▸ **EXERCISE REQUIREMENTS**
Please go through the records below and return every line holding the word "appears".

▸ **DATA EXTRACTS**
%%

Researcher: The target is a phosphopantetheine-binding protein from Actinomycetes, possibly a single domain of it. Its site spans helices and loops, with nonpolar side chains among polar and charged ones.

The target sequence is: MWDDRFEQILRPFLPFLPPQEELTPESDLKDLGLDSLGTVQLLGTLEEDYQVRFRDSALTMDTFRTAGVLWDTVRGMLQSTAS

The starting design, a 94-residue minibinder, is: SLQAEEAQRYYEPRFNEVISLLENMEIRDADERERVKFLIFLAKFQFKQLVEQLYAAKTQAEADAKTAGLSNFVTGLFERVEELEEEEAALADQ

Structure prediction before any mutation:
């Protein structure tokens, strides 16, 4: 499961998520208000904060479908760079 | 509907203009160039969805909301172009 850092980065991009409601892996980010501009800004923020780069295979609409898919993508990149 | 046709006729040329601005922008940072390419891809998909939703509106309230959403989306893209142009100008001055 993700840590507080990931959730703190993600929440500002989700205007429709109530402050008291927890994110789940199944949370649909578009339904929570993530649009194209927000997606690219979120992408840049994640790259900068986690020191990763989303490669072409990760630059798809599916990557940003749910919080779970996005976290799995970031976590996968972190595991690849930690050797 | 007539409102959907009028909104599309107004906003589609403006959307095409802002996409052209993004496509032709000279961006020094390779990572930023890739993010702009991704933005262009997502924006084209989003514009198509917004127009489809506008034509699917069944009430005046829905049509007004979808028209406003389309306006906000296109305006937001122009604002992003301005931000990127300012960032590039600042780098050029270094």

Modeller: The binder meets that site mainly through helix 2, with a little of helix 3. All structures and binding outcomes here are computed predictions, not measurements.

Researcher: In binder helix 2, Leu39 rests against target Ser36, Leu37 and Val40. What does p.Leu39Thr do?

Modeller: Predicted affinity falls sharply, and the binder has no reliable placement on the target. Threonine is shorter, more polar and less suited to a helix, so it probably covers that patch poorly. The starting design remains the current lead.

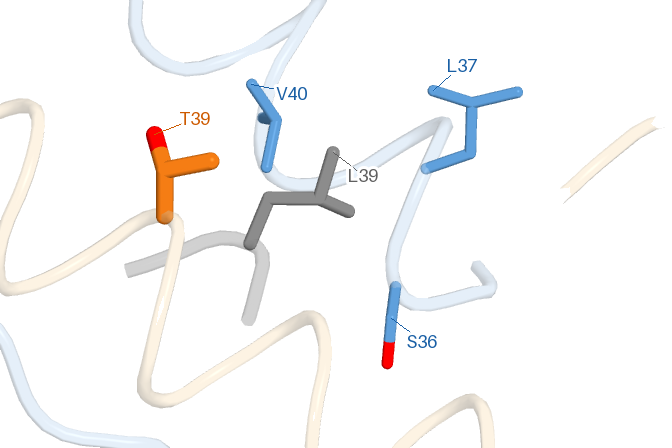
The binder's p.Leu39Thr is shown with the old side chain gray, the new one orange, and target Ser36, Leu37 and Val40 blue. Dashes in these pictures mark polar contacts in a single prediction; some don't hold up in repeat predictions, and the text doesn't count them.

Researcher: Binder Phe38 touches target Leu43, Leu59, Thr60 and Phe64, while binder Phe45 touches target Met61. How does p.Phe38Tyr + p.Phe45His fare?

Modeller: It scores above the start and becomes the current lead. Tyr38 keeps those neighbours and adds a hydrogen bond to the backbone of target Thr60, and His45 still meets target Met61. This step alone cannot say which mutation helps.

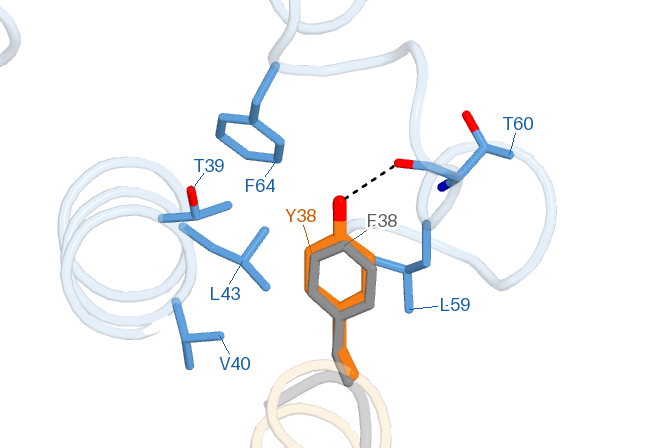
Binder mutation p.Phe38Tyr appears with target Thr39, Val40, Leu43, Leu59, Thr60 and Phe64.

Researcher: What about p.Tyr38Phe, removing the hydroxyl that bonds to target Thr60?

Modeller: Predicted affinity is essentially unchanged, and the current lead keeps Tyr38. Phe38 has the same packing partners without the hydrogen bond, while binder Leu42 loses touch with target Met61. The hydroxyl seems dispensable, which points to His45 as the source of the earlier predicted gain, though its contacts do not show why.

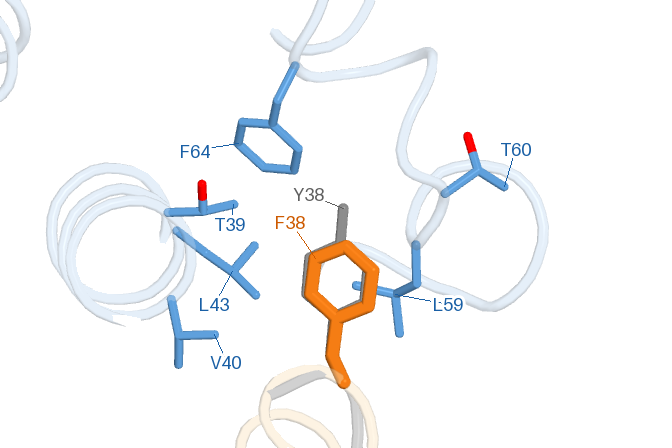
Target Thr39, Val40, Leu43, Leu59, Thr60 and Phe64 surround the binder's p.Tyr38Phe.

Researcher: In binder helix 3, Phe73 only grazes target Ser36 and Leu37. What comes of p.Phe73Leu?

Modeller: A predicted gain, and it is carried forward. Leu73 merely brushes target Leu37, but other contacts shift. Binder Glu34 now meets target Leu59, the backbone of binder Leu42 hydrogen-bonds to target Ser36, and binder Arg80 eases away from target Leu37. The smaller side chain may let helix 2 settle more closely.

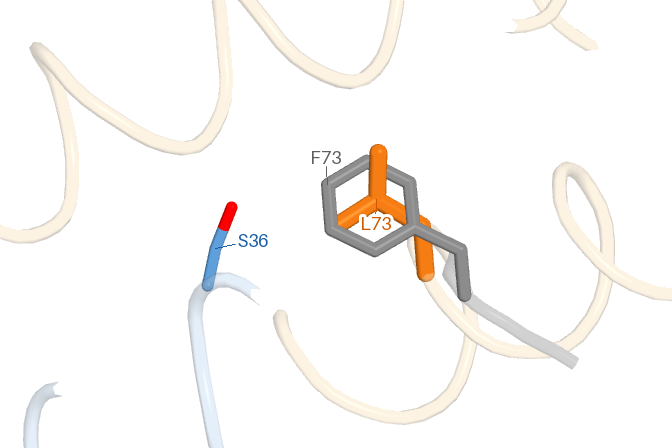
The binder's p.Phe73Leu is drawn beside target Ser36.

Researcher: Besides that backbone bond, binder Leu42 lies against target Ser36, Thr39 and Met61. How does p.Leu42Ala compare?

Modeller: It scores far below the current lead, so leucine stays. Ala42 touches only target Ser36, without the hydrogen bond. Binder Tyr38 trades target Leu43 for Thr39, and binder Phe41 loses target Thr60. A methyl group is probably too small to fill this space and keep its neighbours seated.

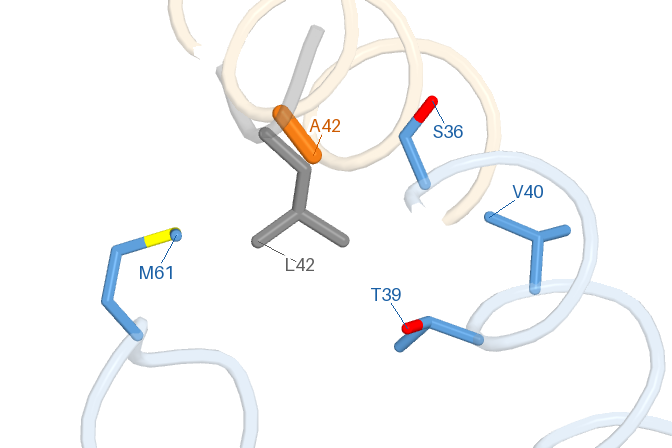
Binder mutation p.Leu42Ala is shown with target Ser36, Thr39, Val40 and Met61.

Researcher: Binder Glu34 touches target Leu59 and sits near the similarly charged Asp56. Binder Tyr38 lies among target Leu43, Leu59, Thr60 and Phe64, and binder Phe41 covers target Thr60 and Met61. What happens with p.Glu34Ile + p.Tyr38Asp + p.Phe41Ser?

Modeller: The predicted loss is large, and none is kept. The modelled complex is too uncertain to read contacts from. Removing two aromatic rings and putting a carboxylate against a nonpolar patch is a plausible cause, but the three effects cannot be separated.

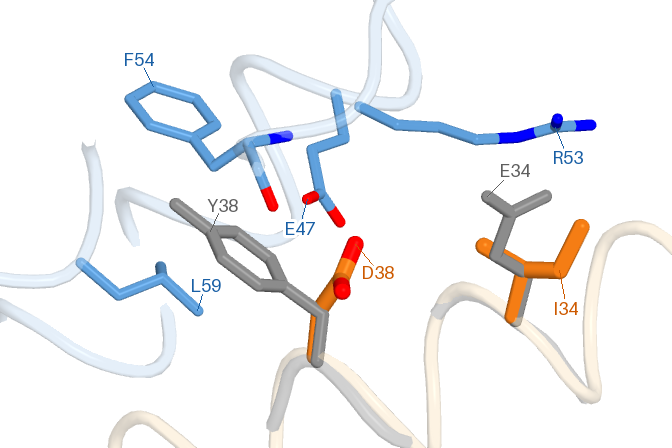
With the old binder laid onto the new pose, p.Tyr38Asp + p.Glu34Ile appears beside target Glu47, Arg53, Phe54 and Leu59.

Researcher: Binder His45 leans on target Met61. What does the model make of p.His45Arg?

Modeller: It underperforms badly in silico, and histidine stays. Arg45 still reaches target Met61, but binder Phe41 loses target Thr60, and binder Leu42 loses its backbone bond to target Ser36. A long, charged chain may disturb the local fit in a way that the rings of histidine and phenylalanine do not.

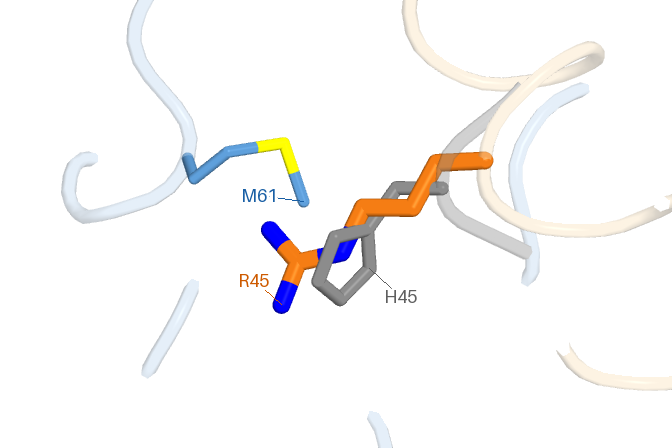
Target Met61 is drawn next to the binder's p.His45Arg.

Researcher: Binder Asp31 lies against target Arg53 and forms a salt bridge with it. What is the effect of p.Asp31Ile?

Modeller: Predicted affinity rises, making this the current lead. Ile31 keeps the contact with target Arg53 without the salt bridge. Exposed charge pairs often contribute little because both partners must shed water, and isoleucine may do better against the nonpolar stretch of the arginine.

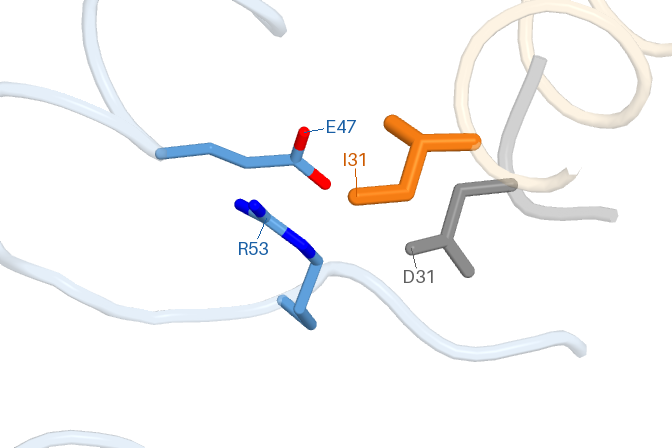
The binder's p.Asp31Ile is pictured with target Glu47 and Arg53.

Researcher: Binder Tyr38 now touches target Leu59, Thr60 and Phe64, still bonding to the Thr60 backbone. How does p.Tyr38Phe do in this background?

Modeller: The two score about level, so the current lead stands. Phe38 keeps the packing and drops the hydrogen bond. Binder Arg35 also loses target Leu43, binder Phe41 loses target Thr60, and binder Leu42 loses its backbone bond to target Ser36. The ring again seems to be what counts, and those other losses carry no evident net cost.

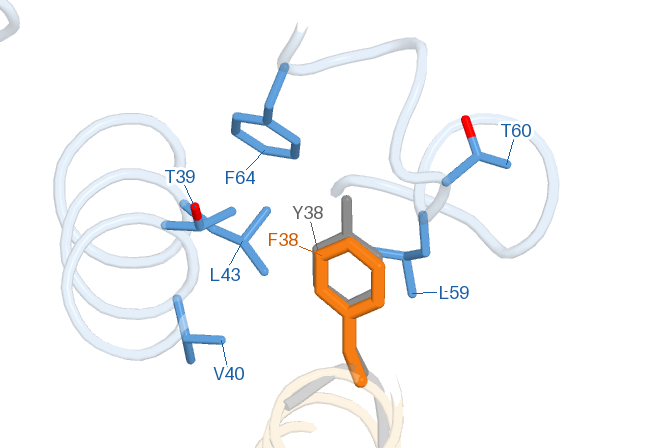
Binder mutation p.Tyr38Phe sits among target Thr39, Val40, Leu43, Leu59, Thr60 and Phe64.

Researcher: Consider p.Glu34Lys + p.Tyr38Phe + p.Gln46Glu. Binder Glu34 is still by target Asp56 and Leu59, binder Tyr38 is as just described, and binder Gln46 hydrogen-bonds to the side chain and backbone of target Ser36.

%%

▸ **TASK RESULT**
Binder mutation p.Phe38Tyr appears with target Thr39, Val40, Leu43, Leu59, Thr60 and Phe64.
With the old binder laid onto the new pose, p.Tyr38Asp + p.Glu34Ile appears beside target Glu47, Arg53, Phe54 and Leu59.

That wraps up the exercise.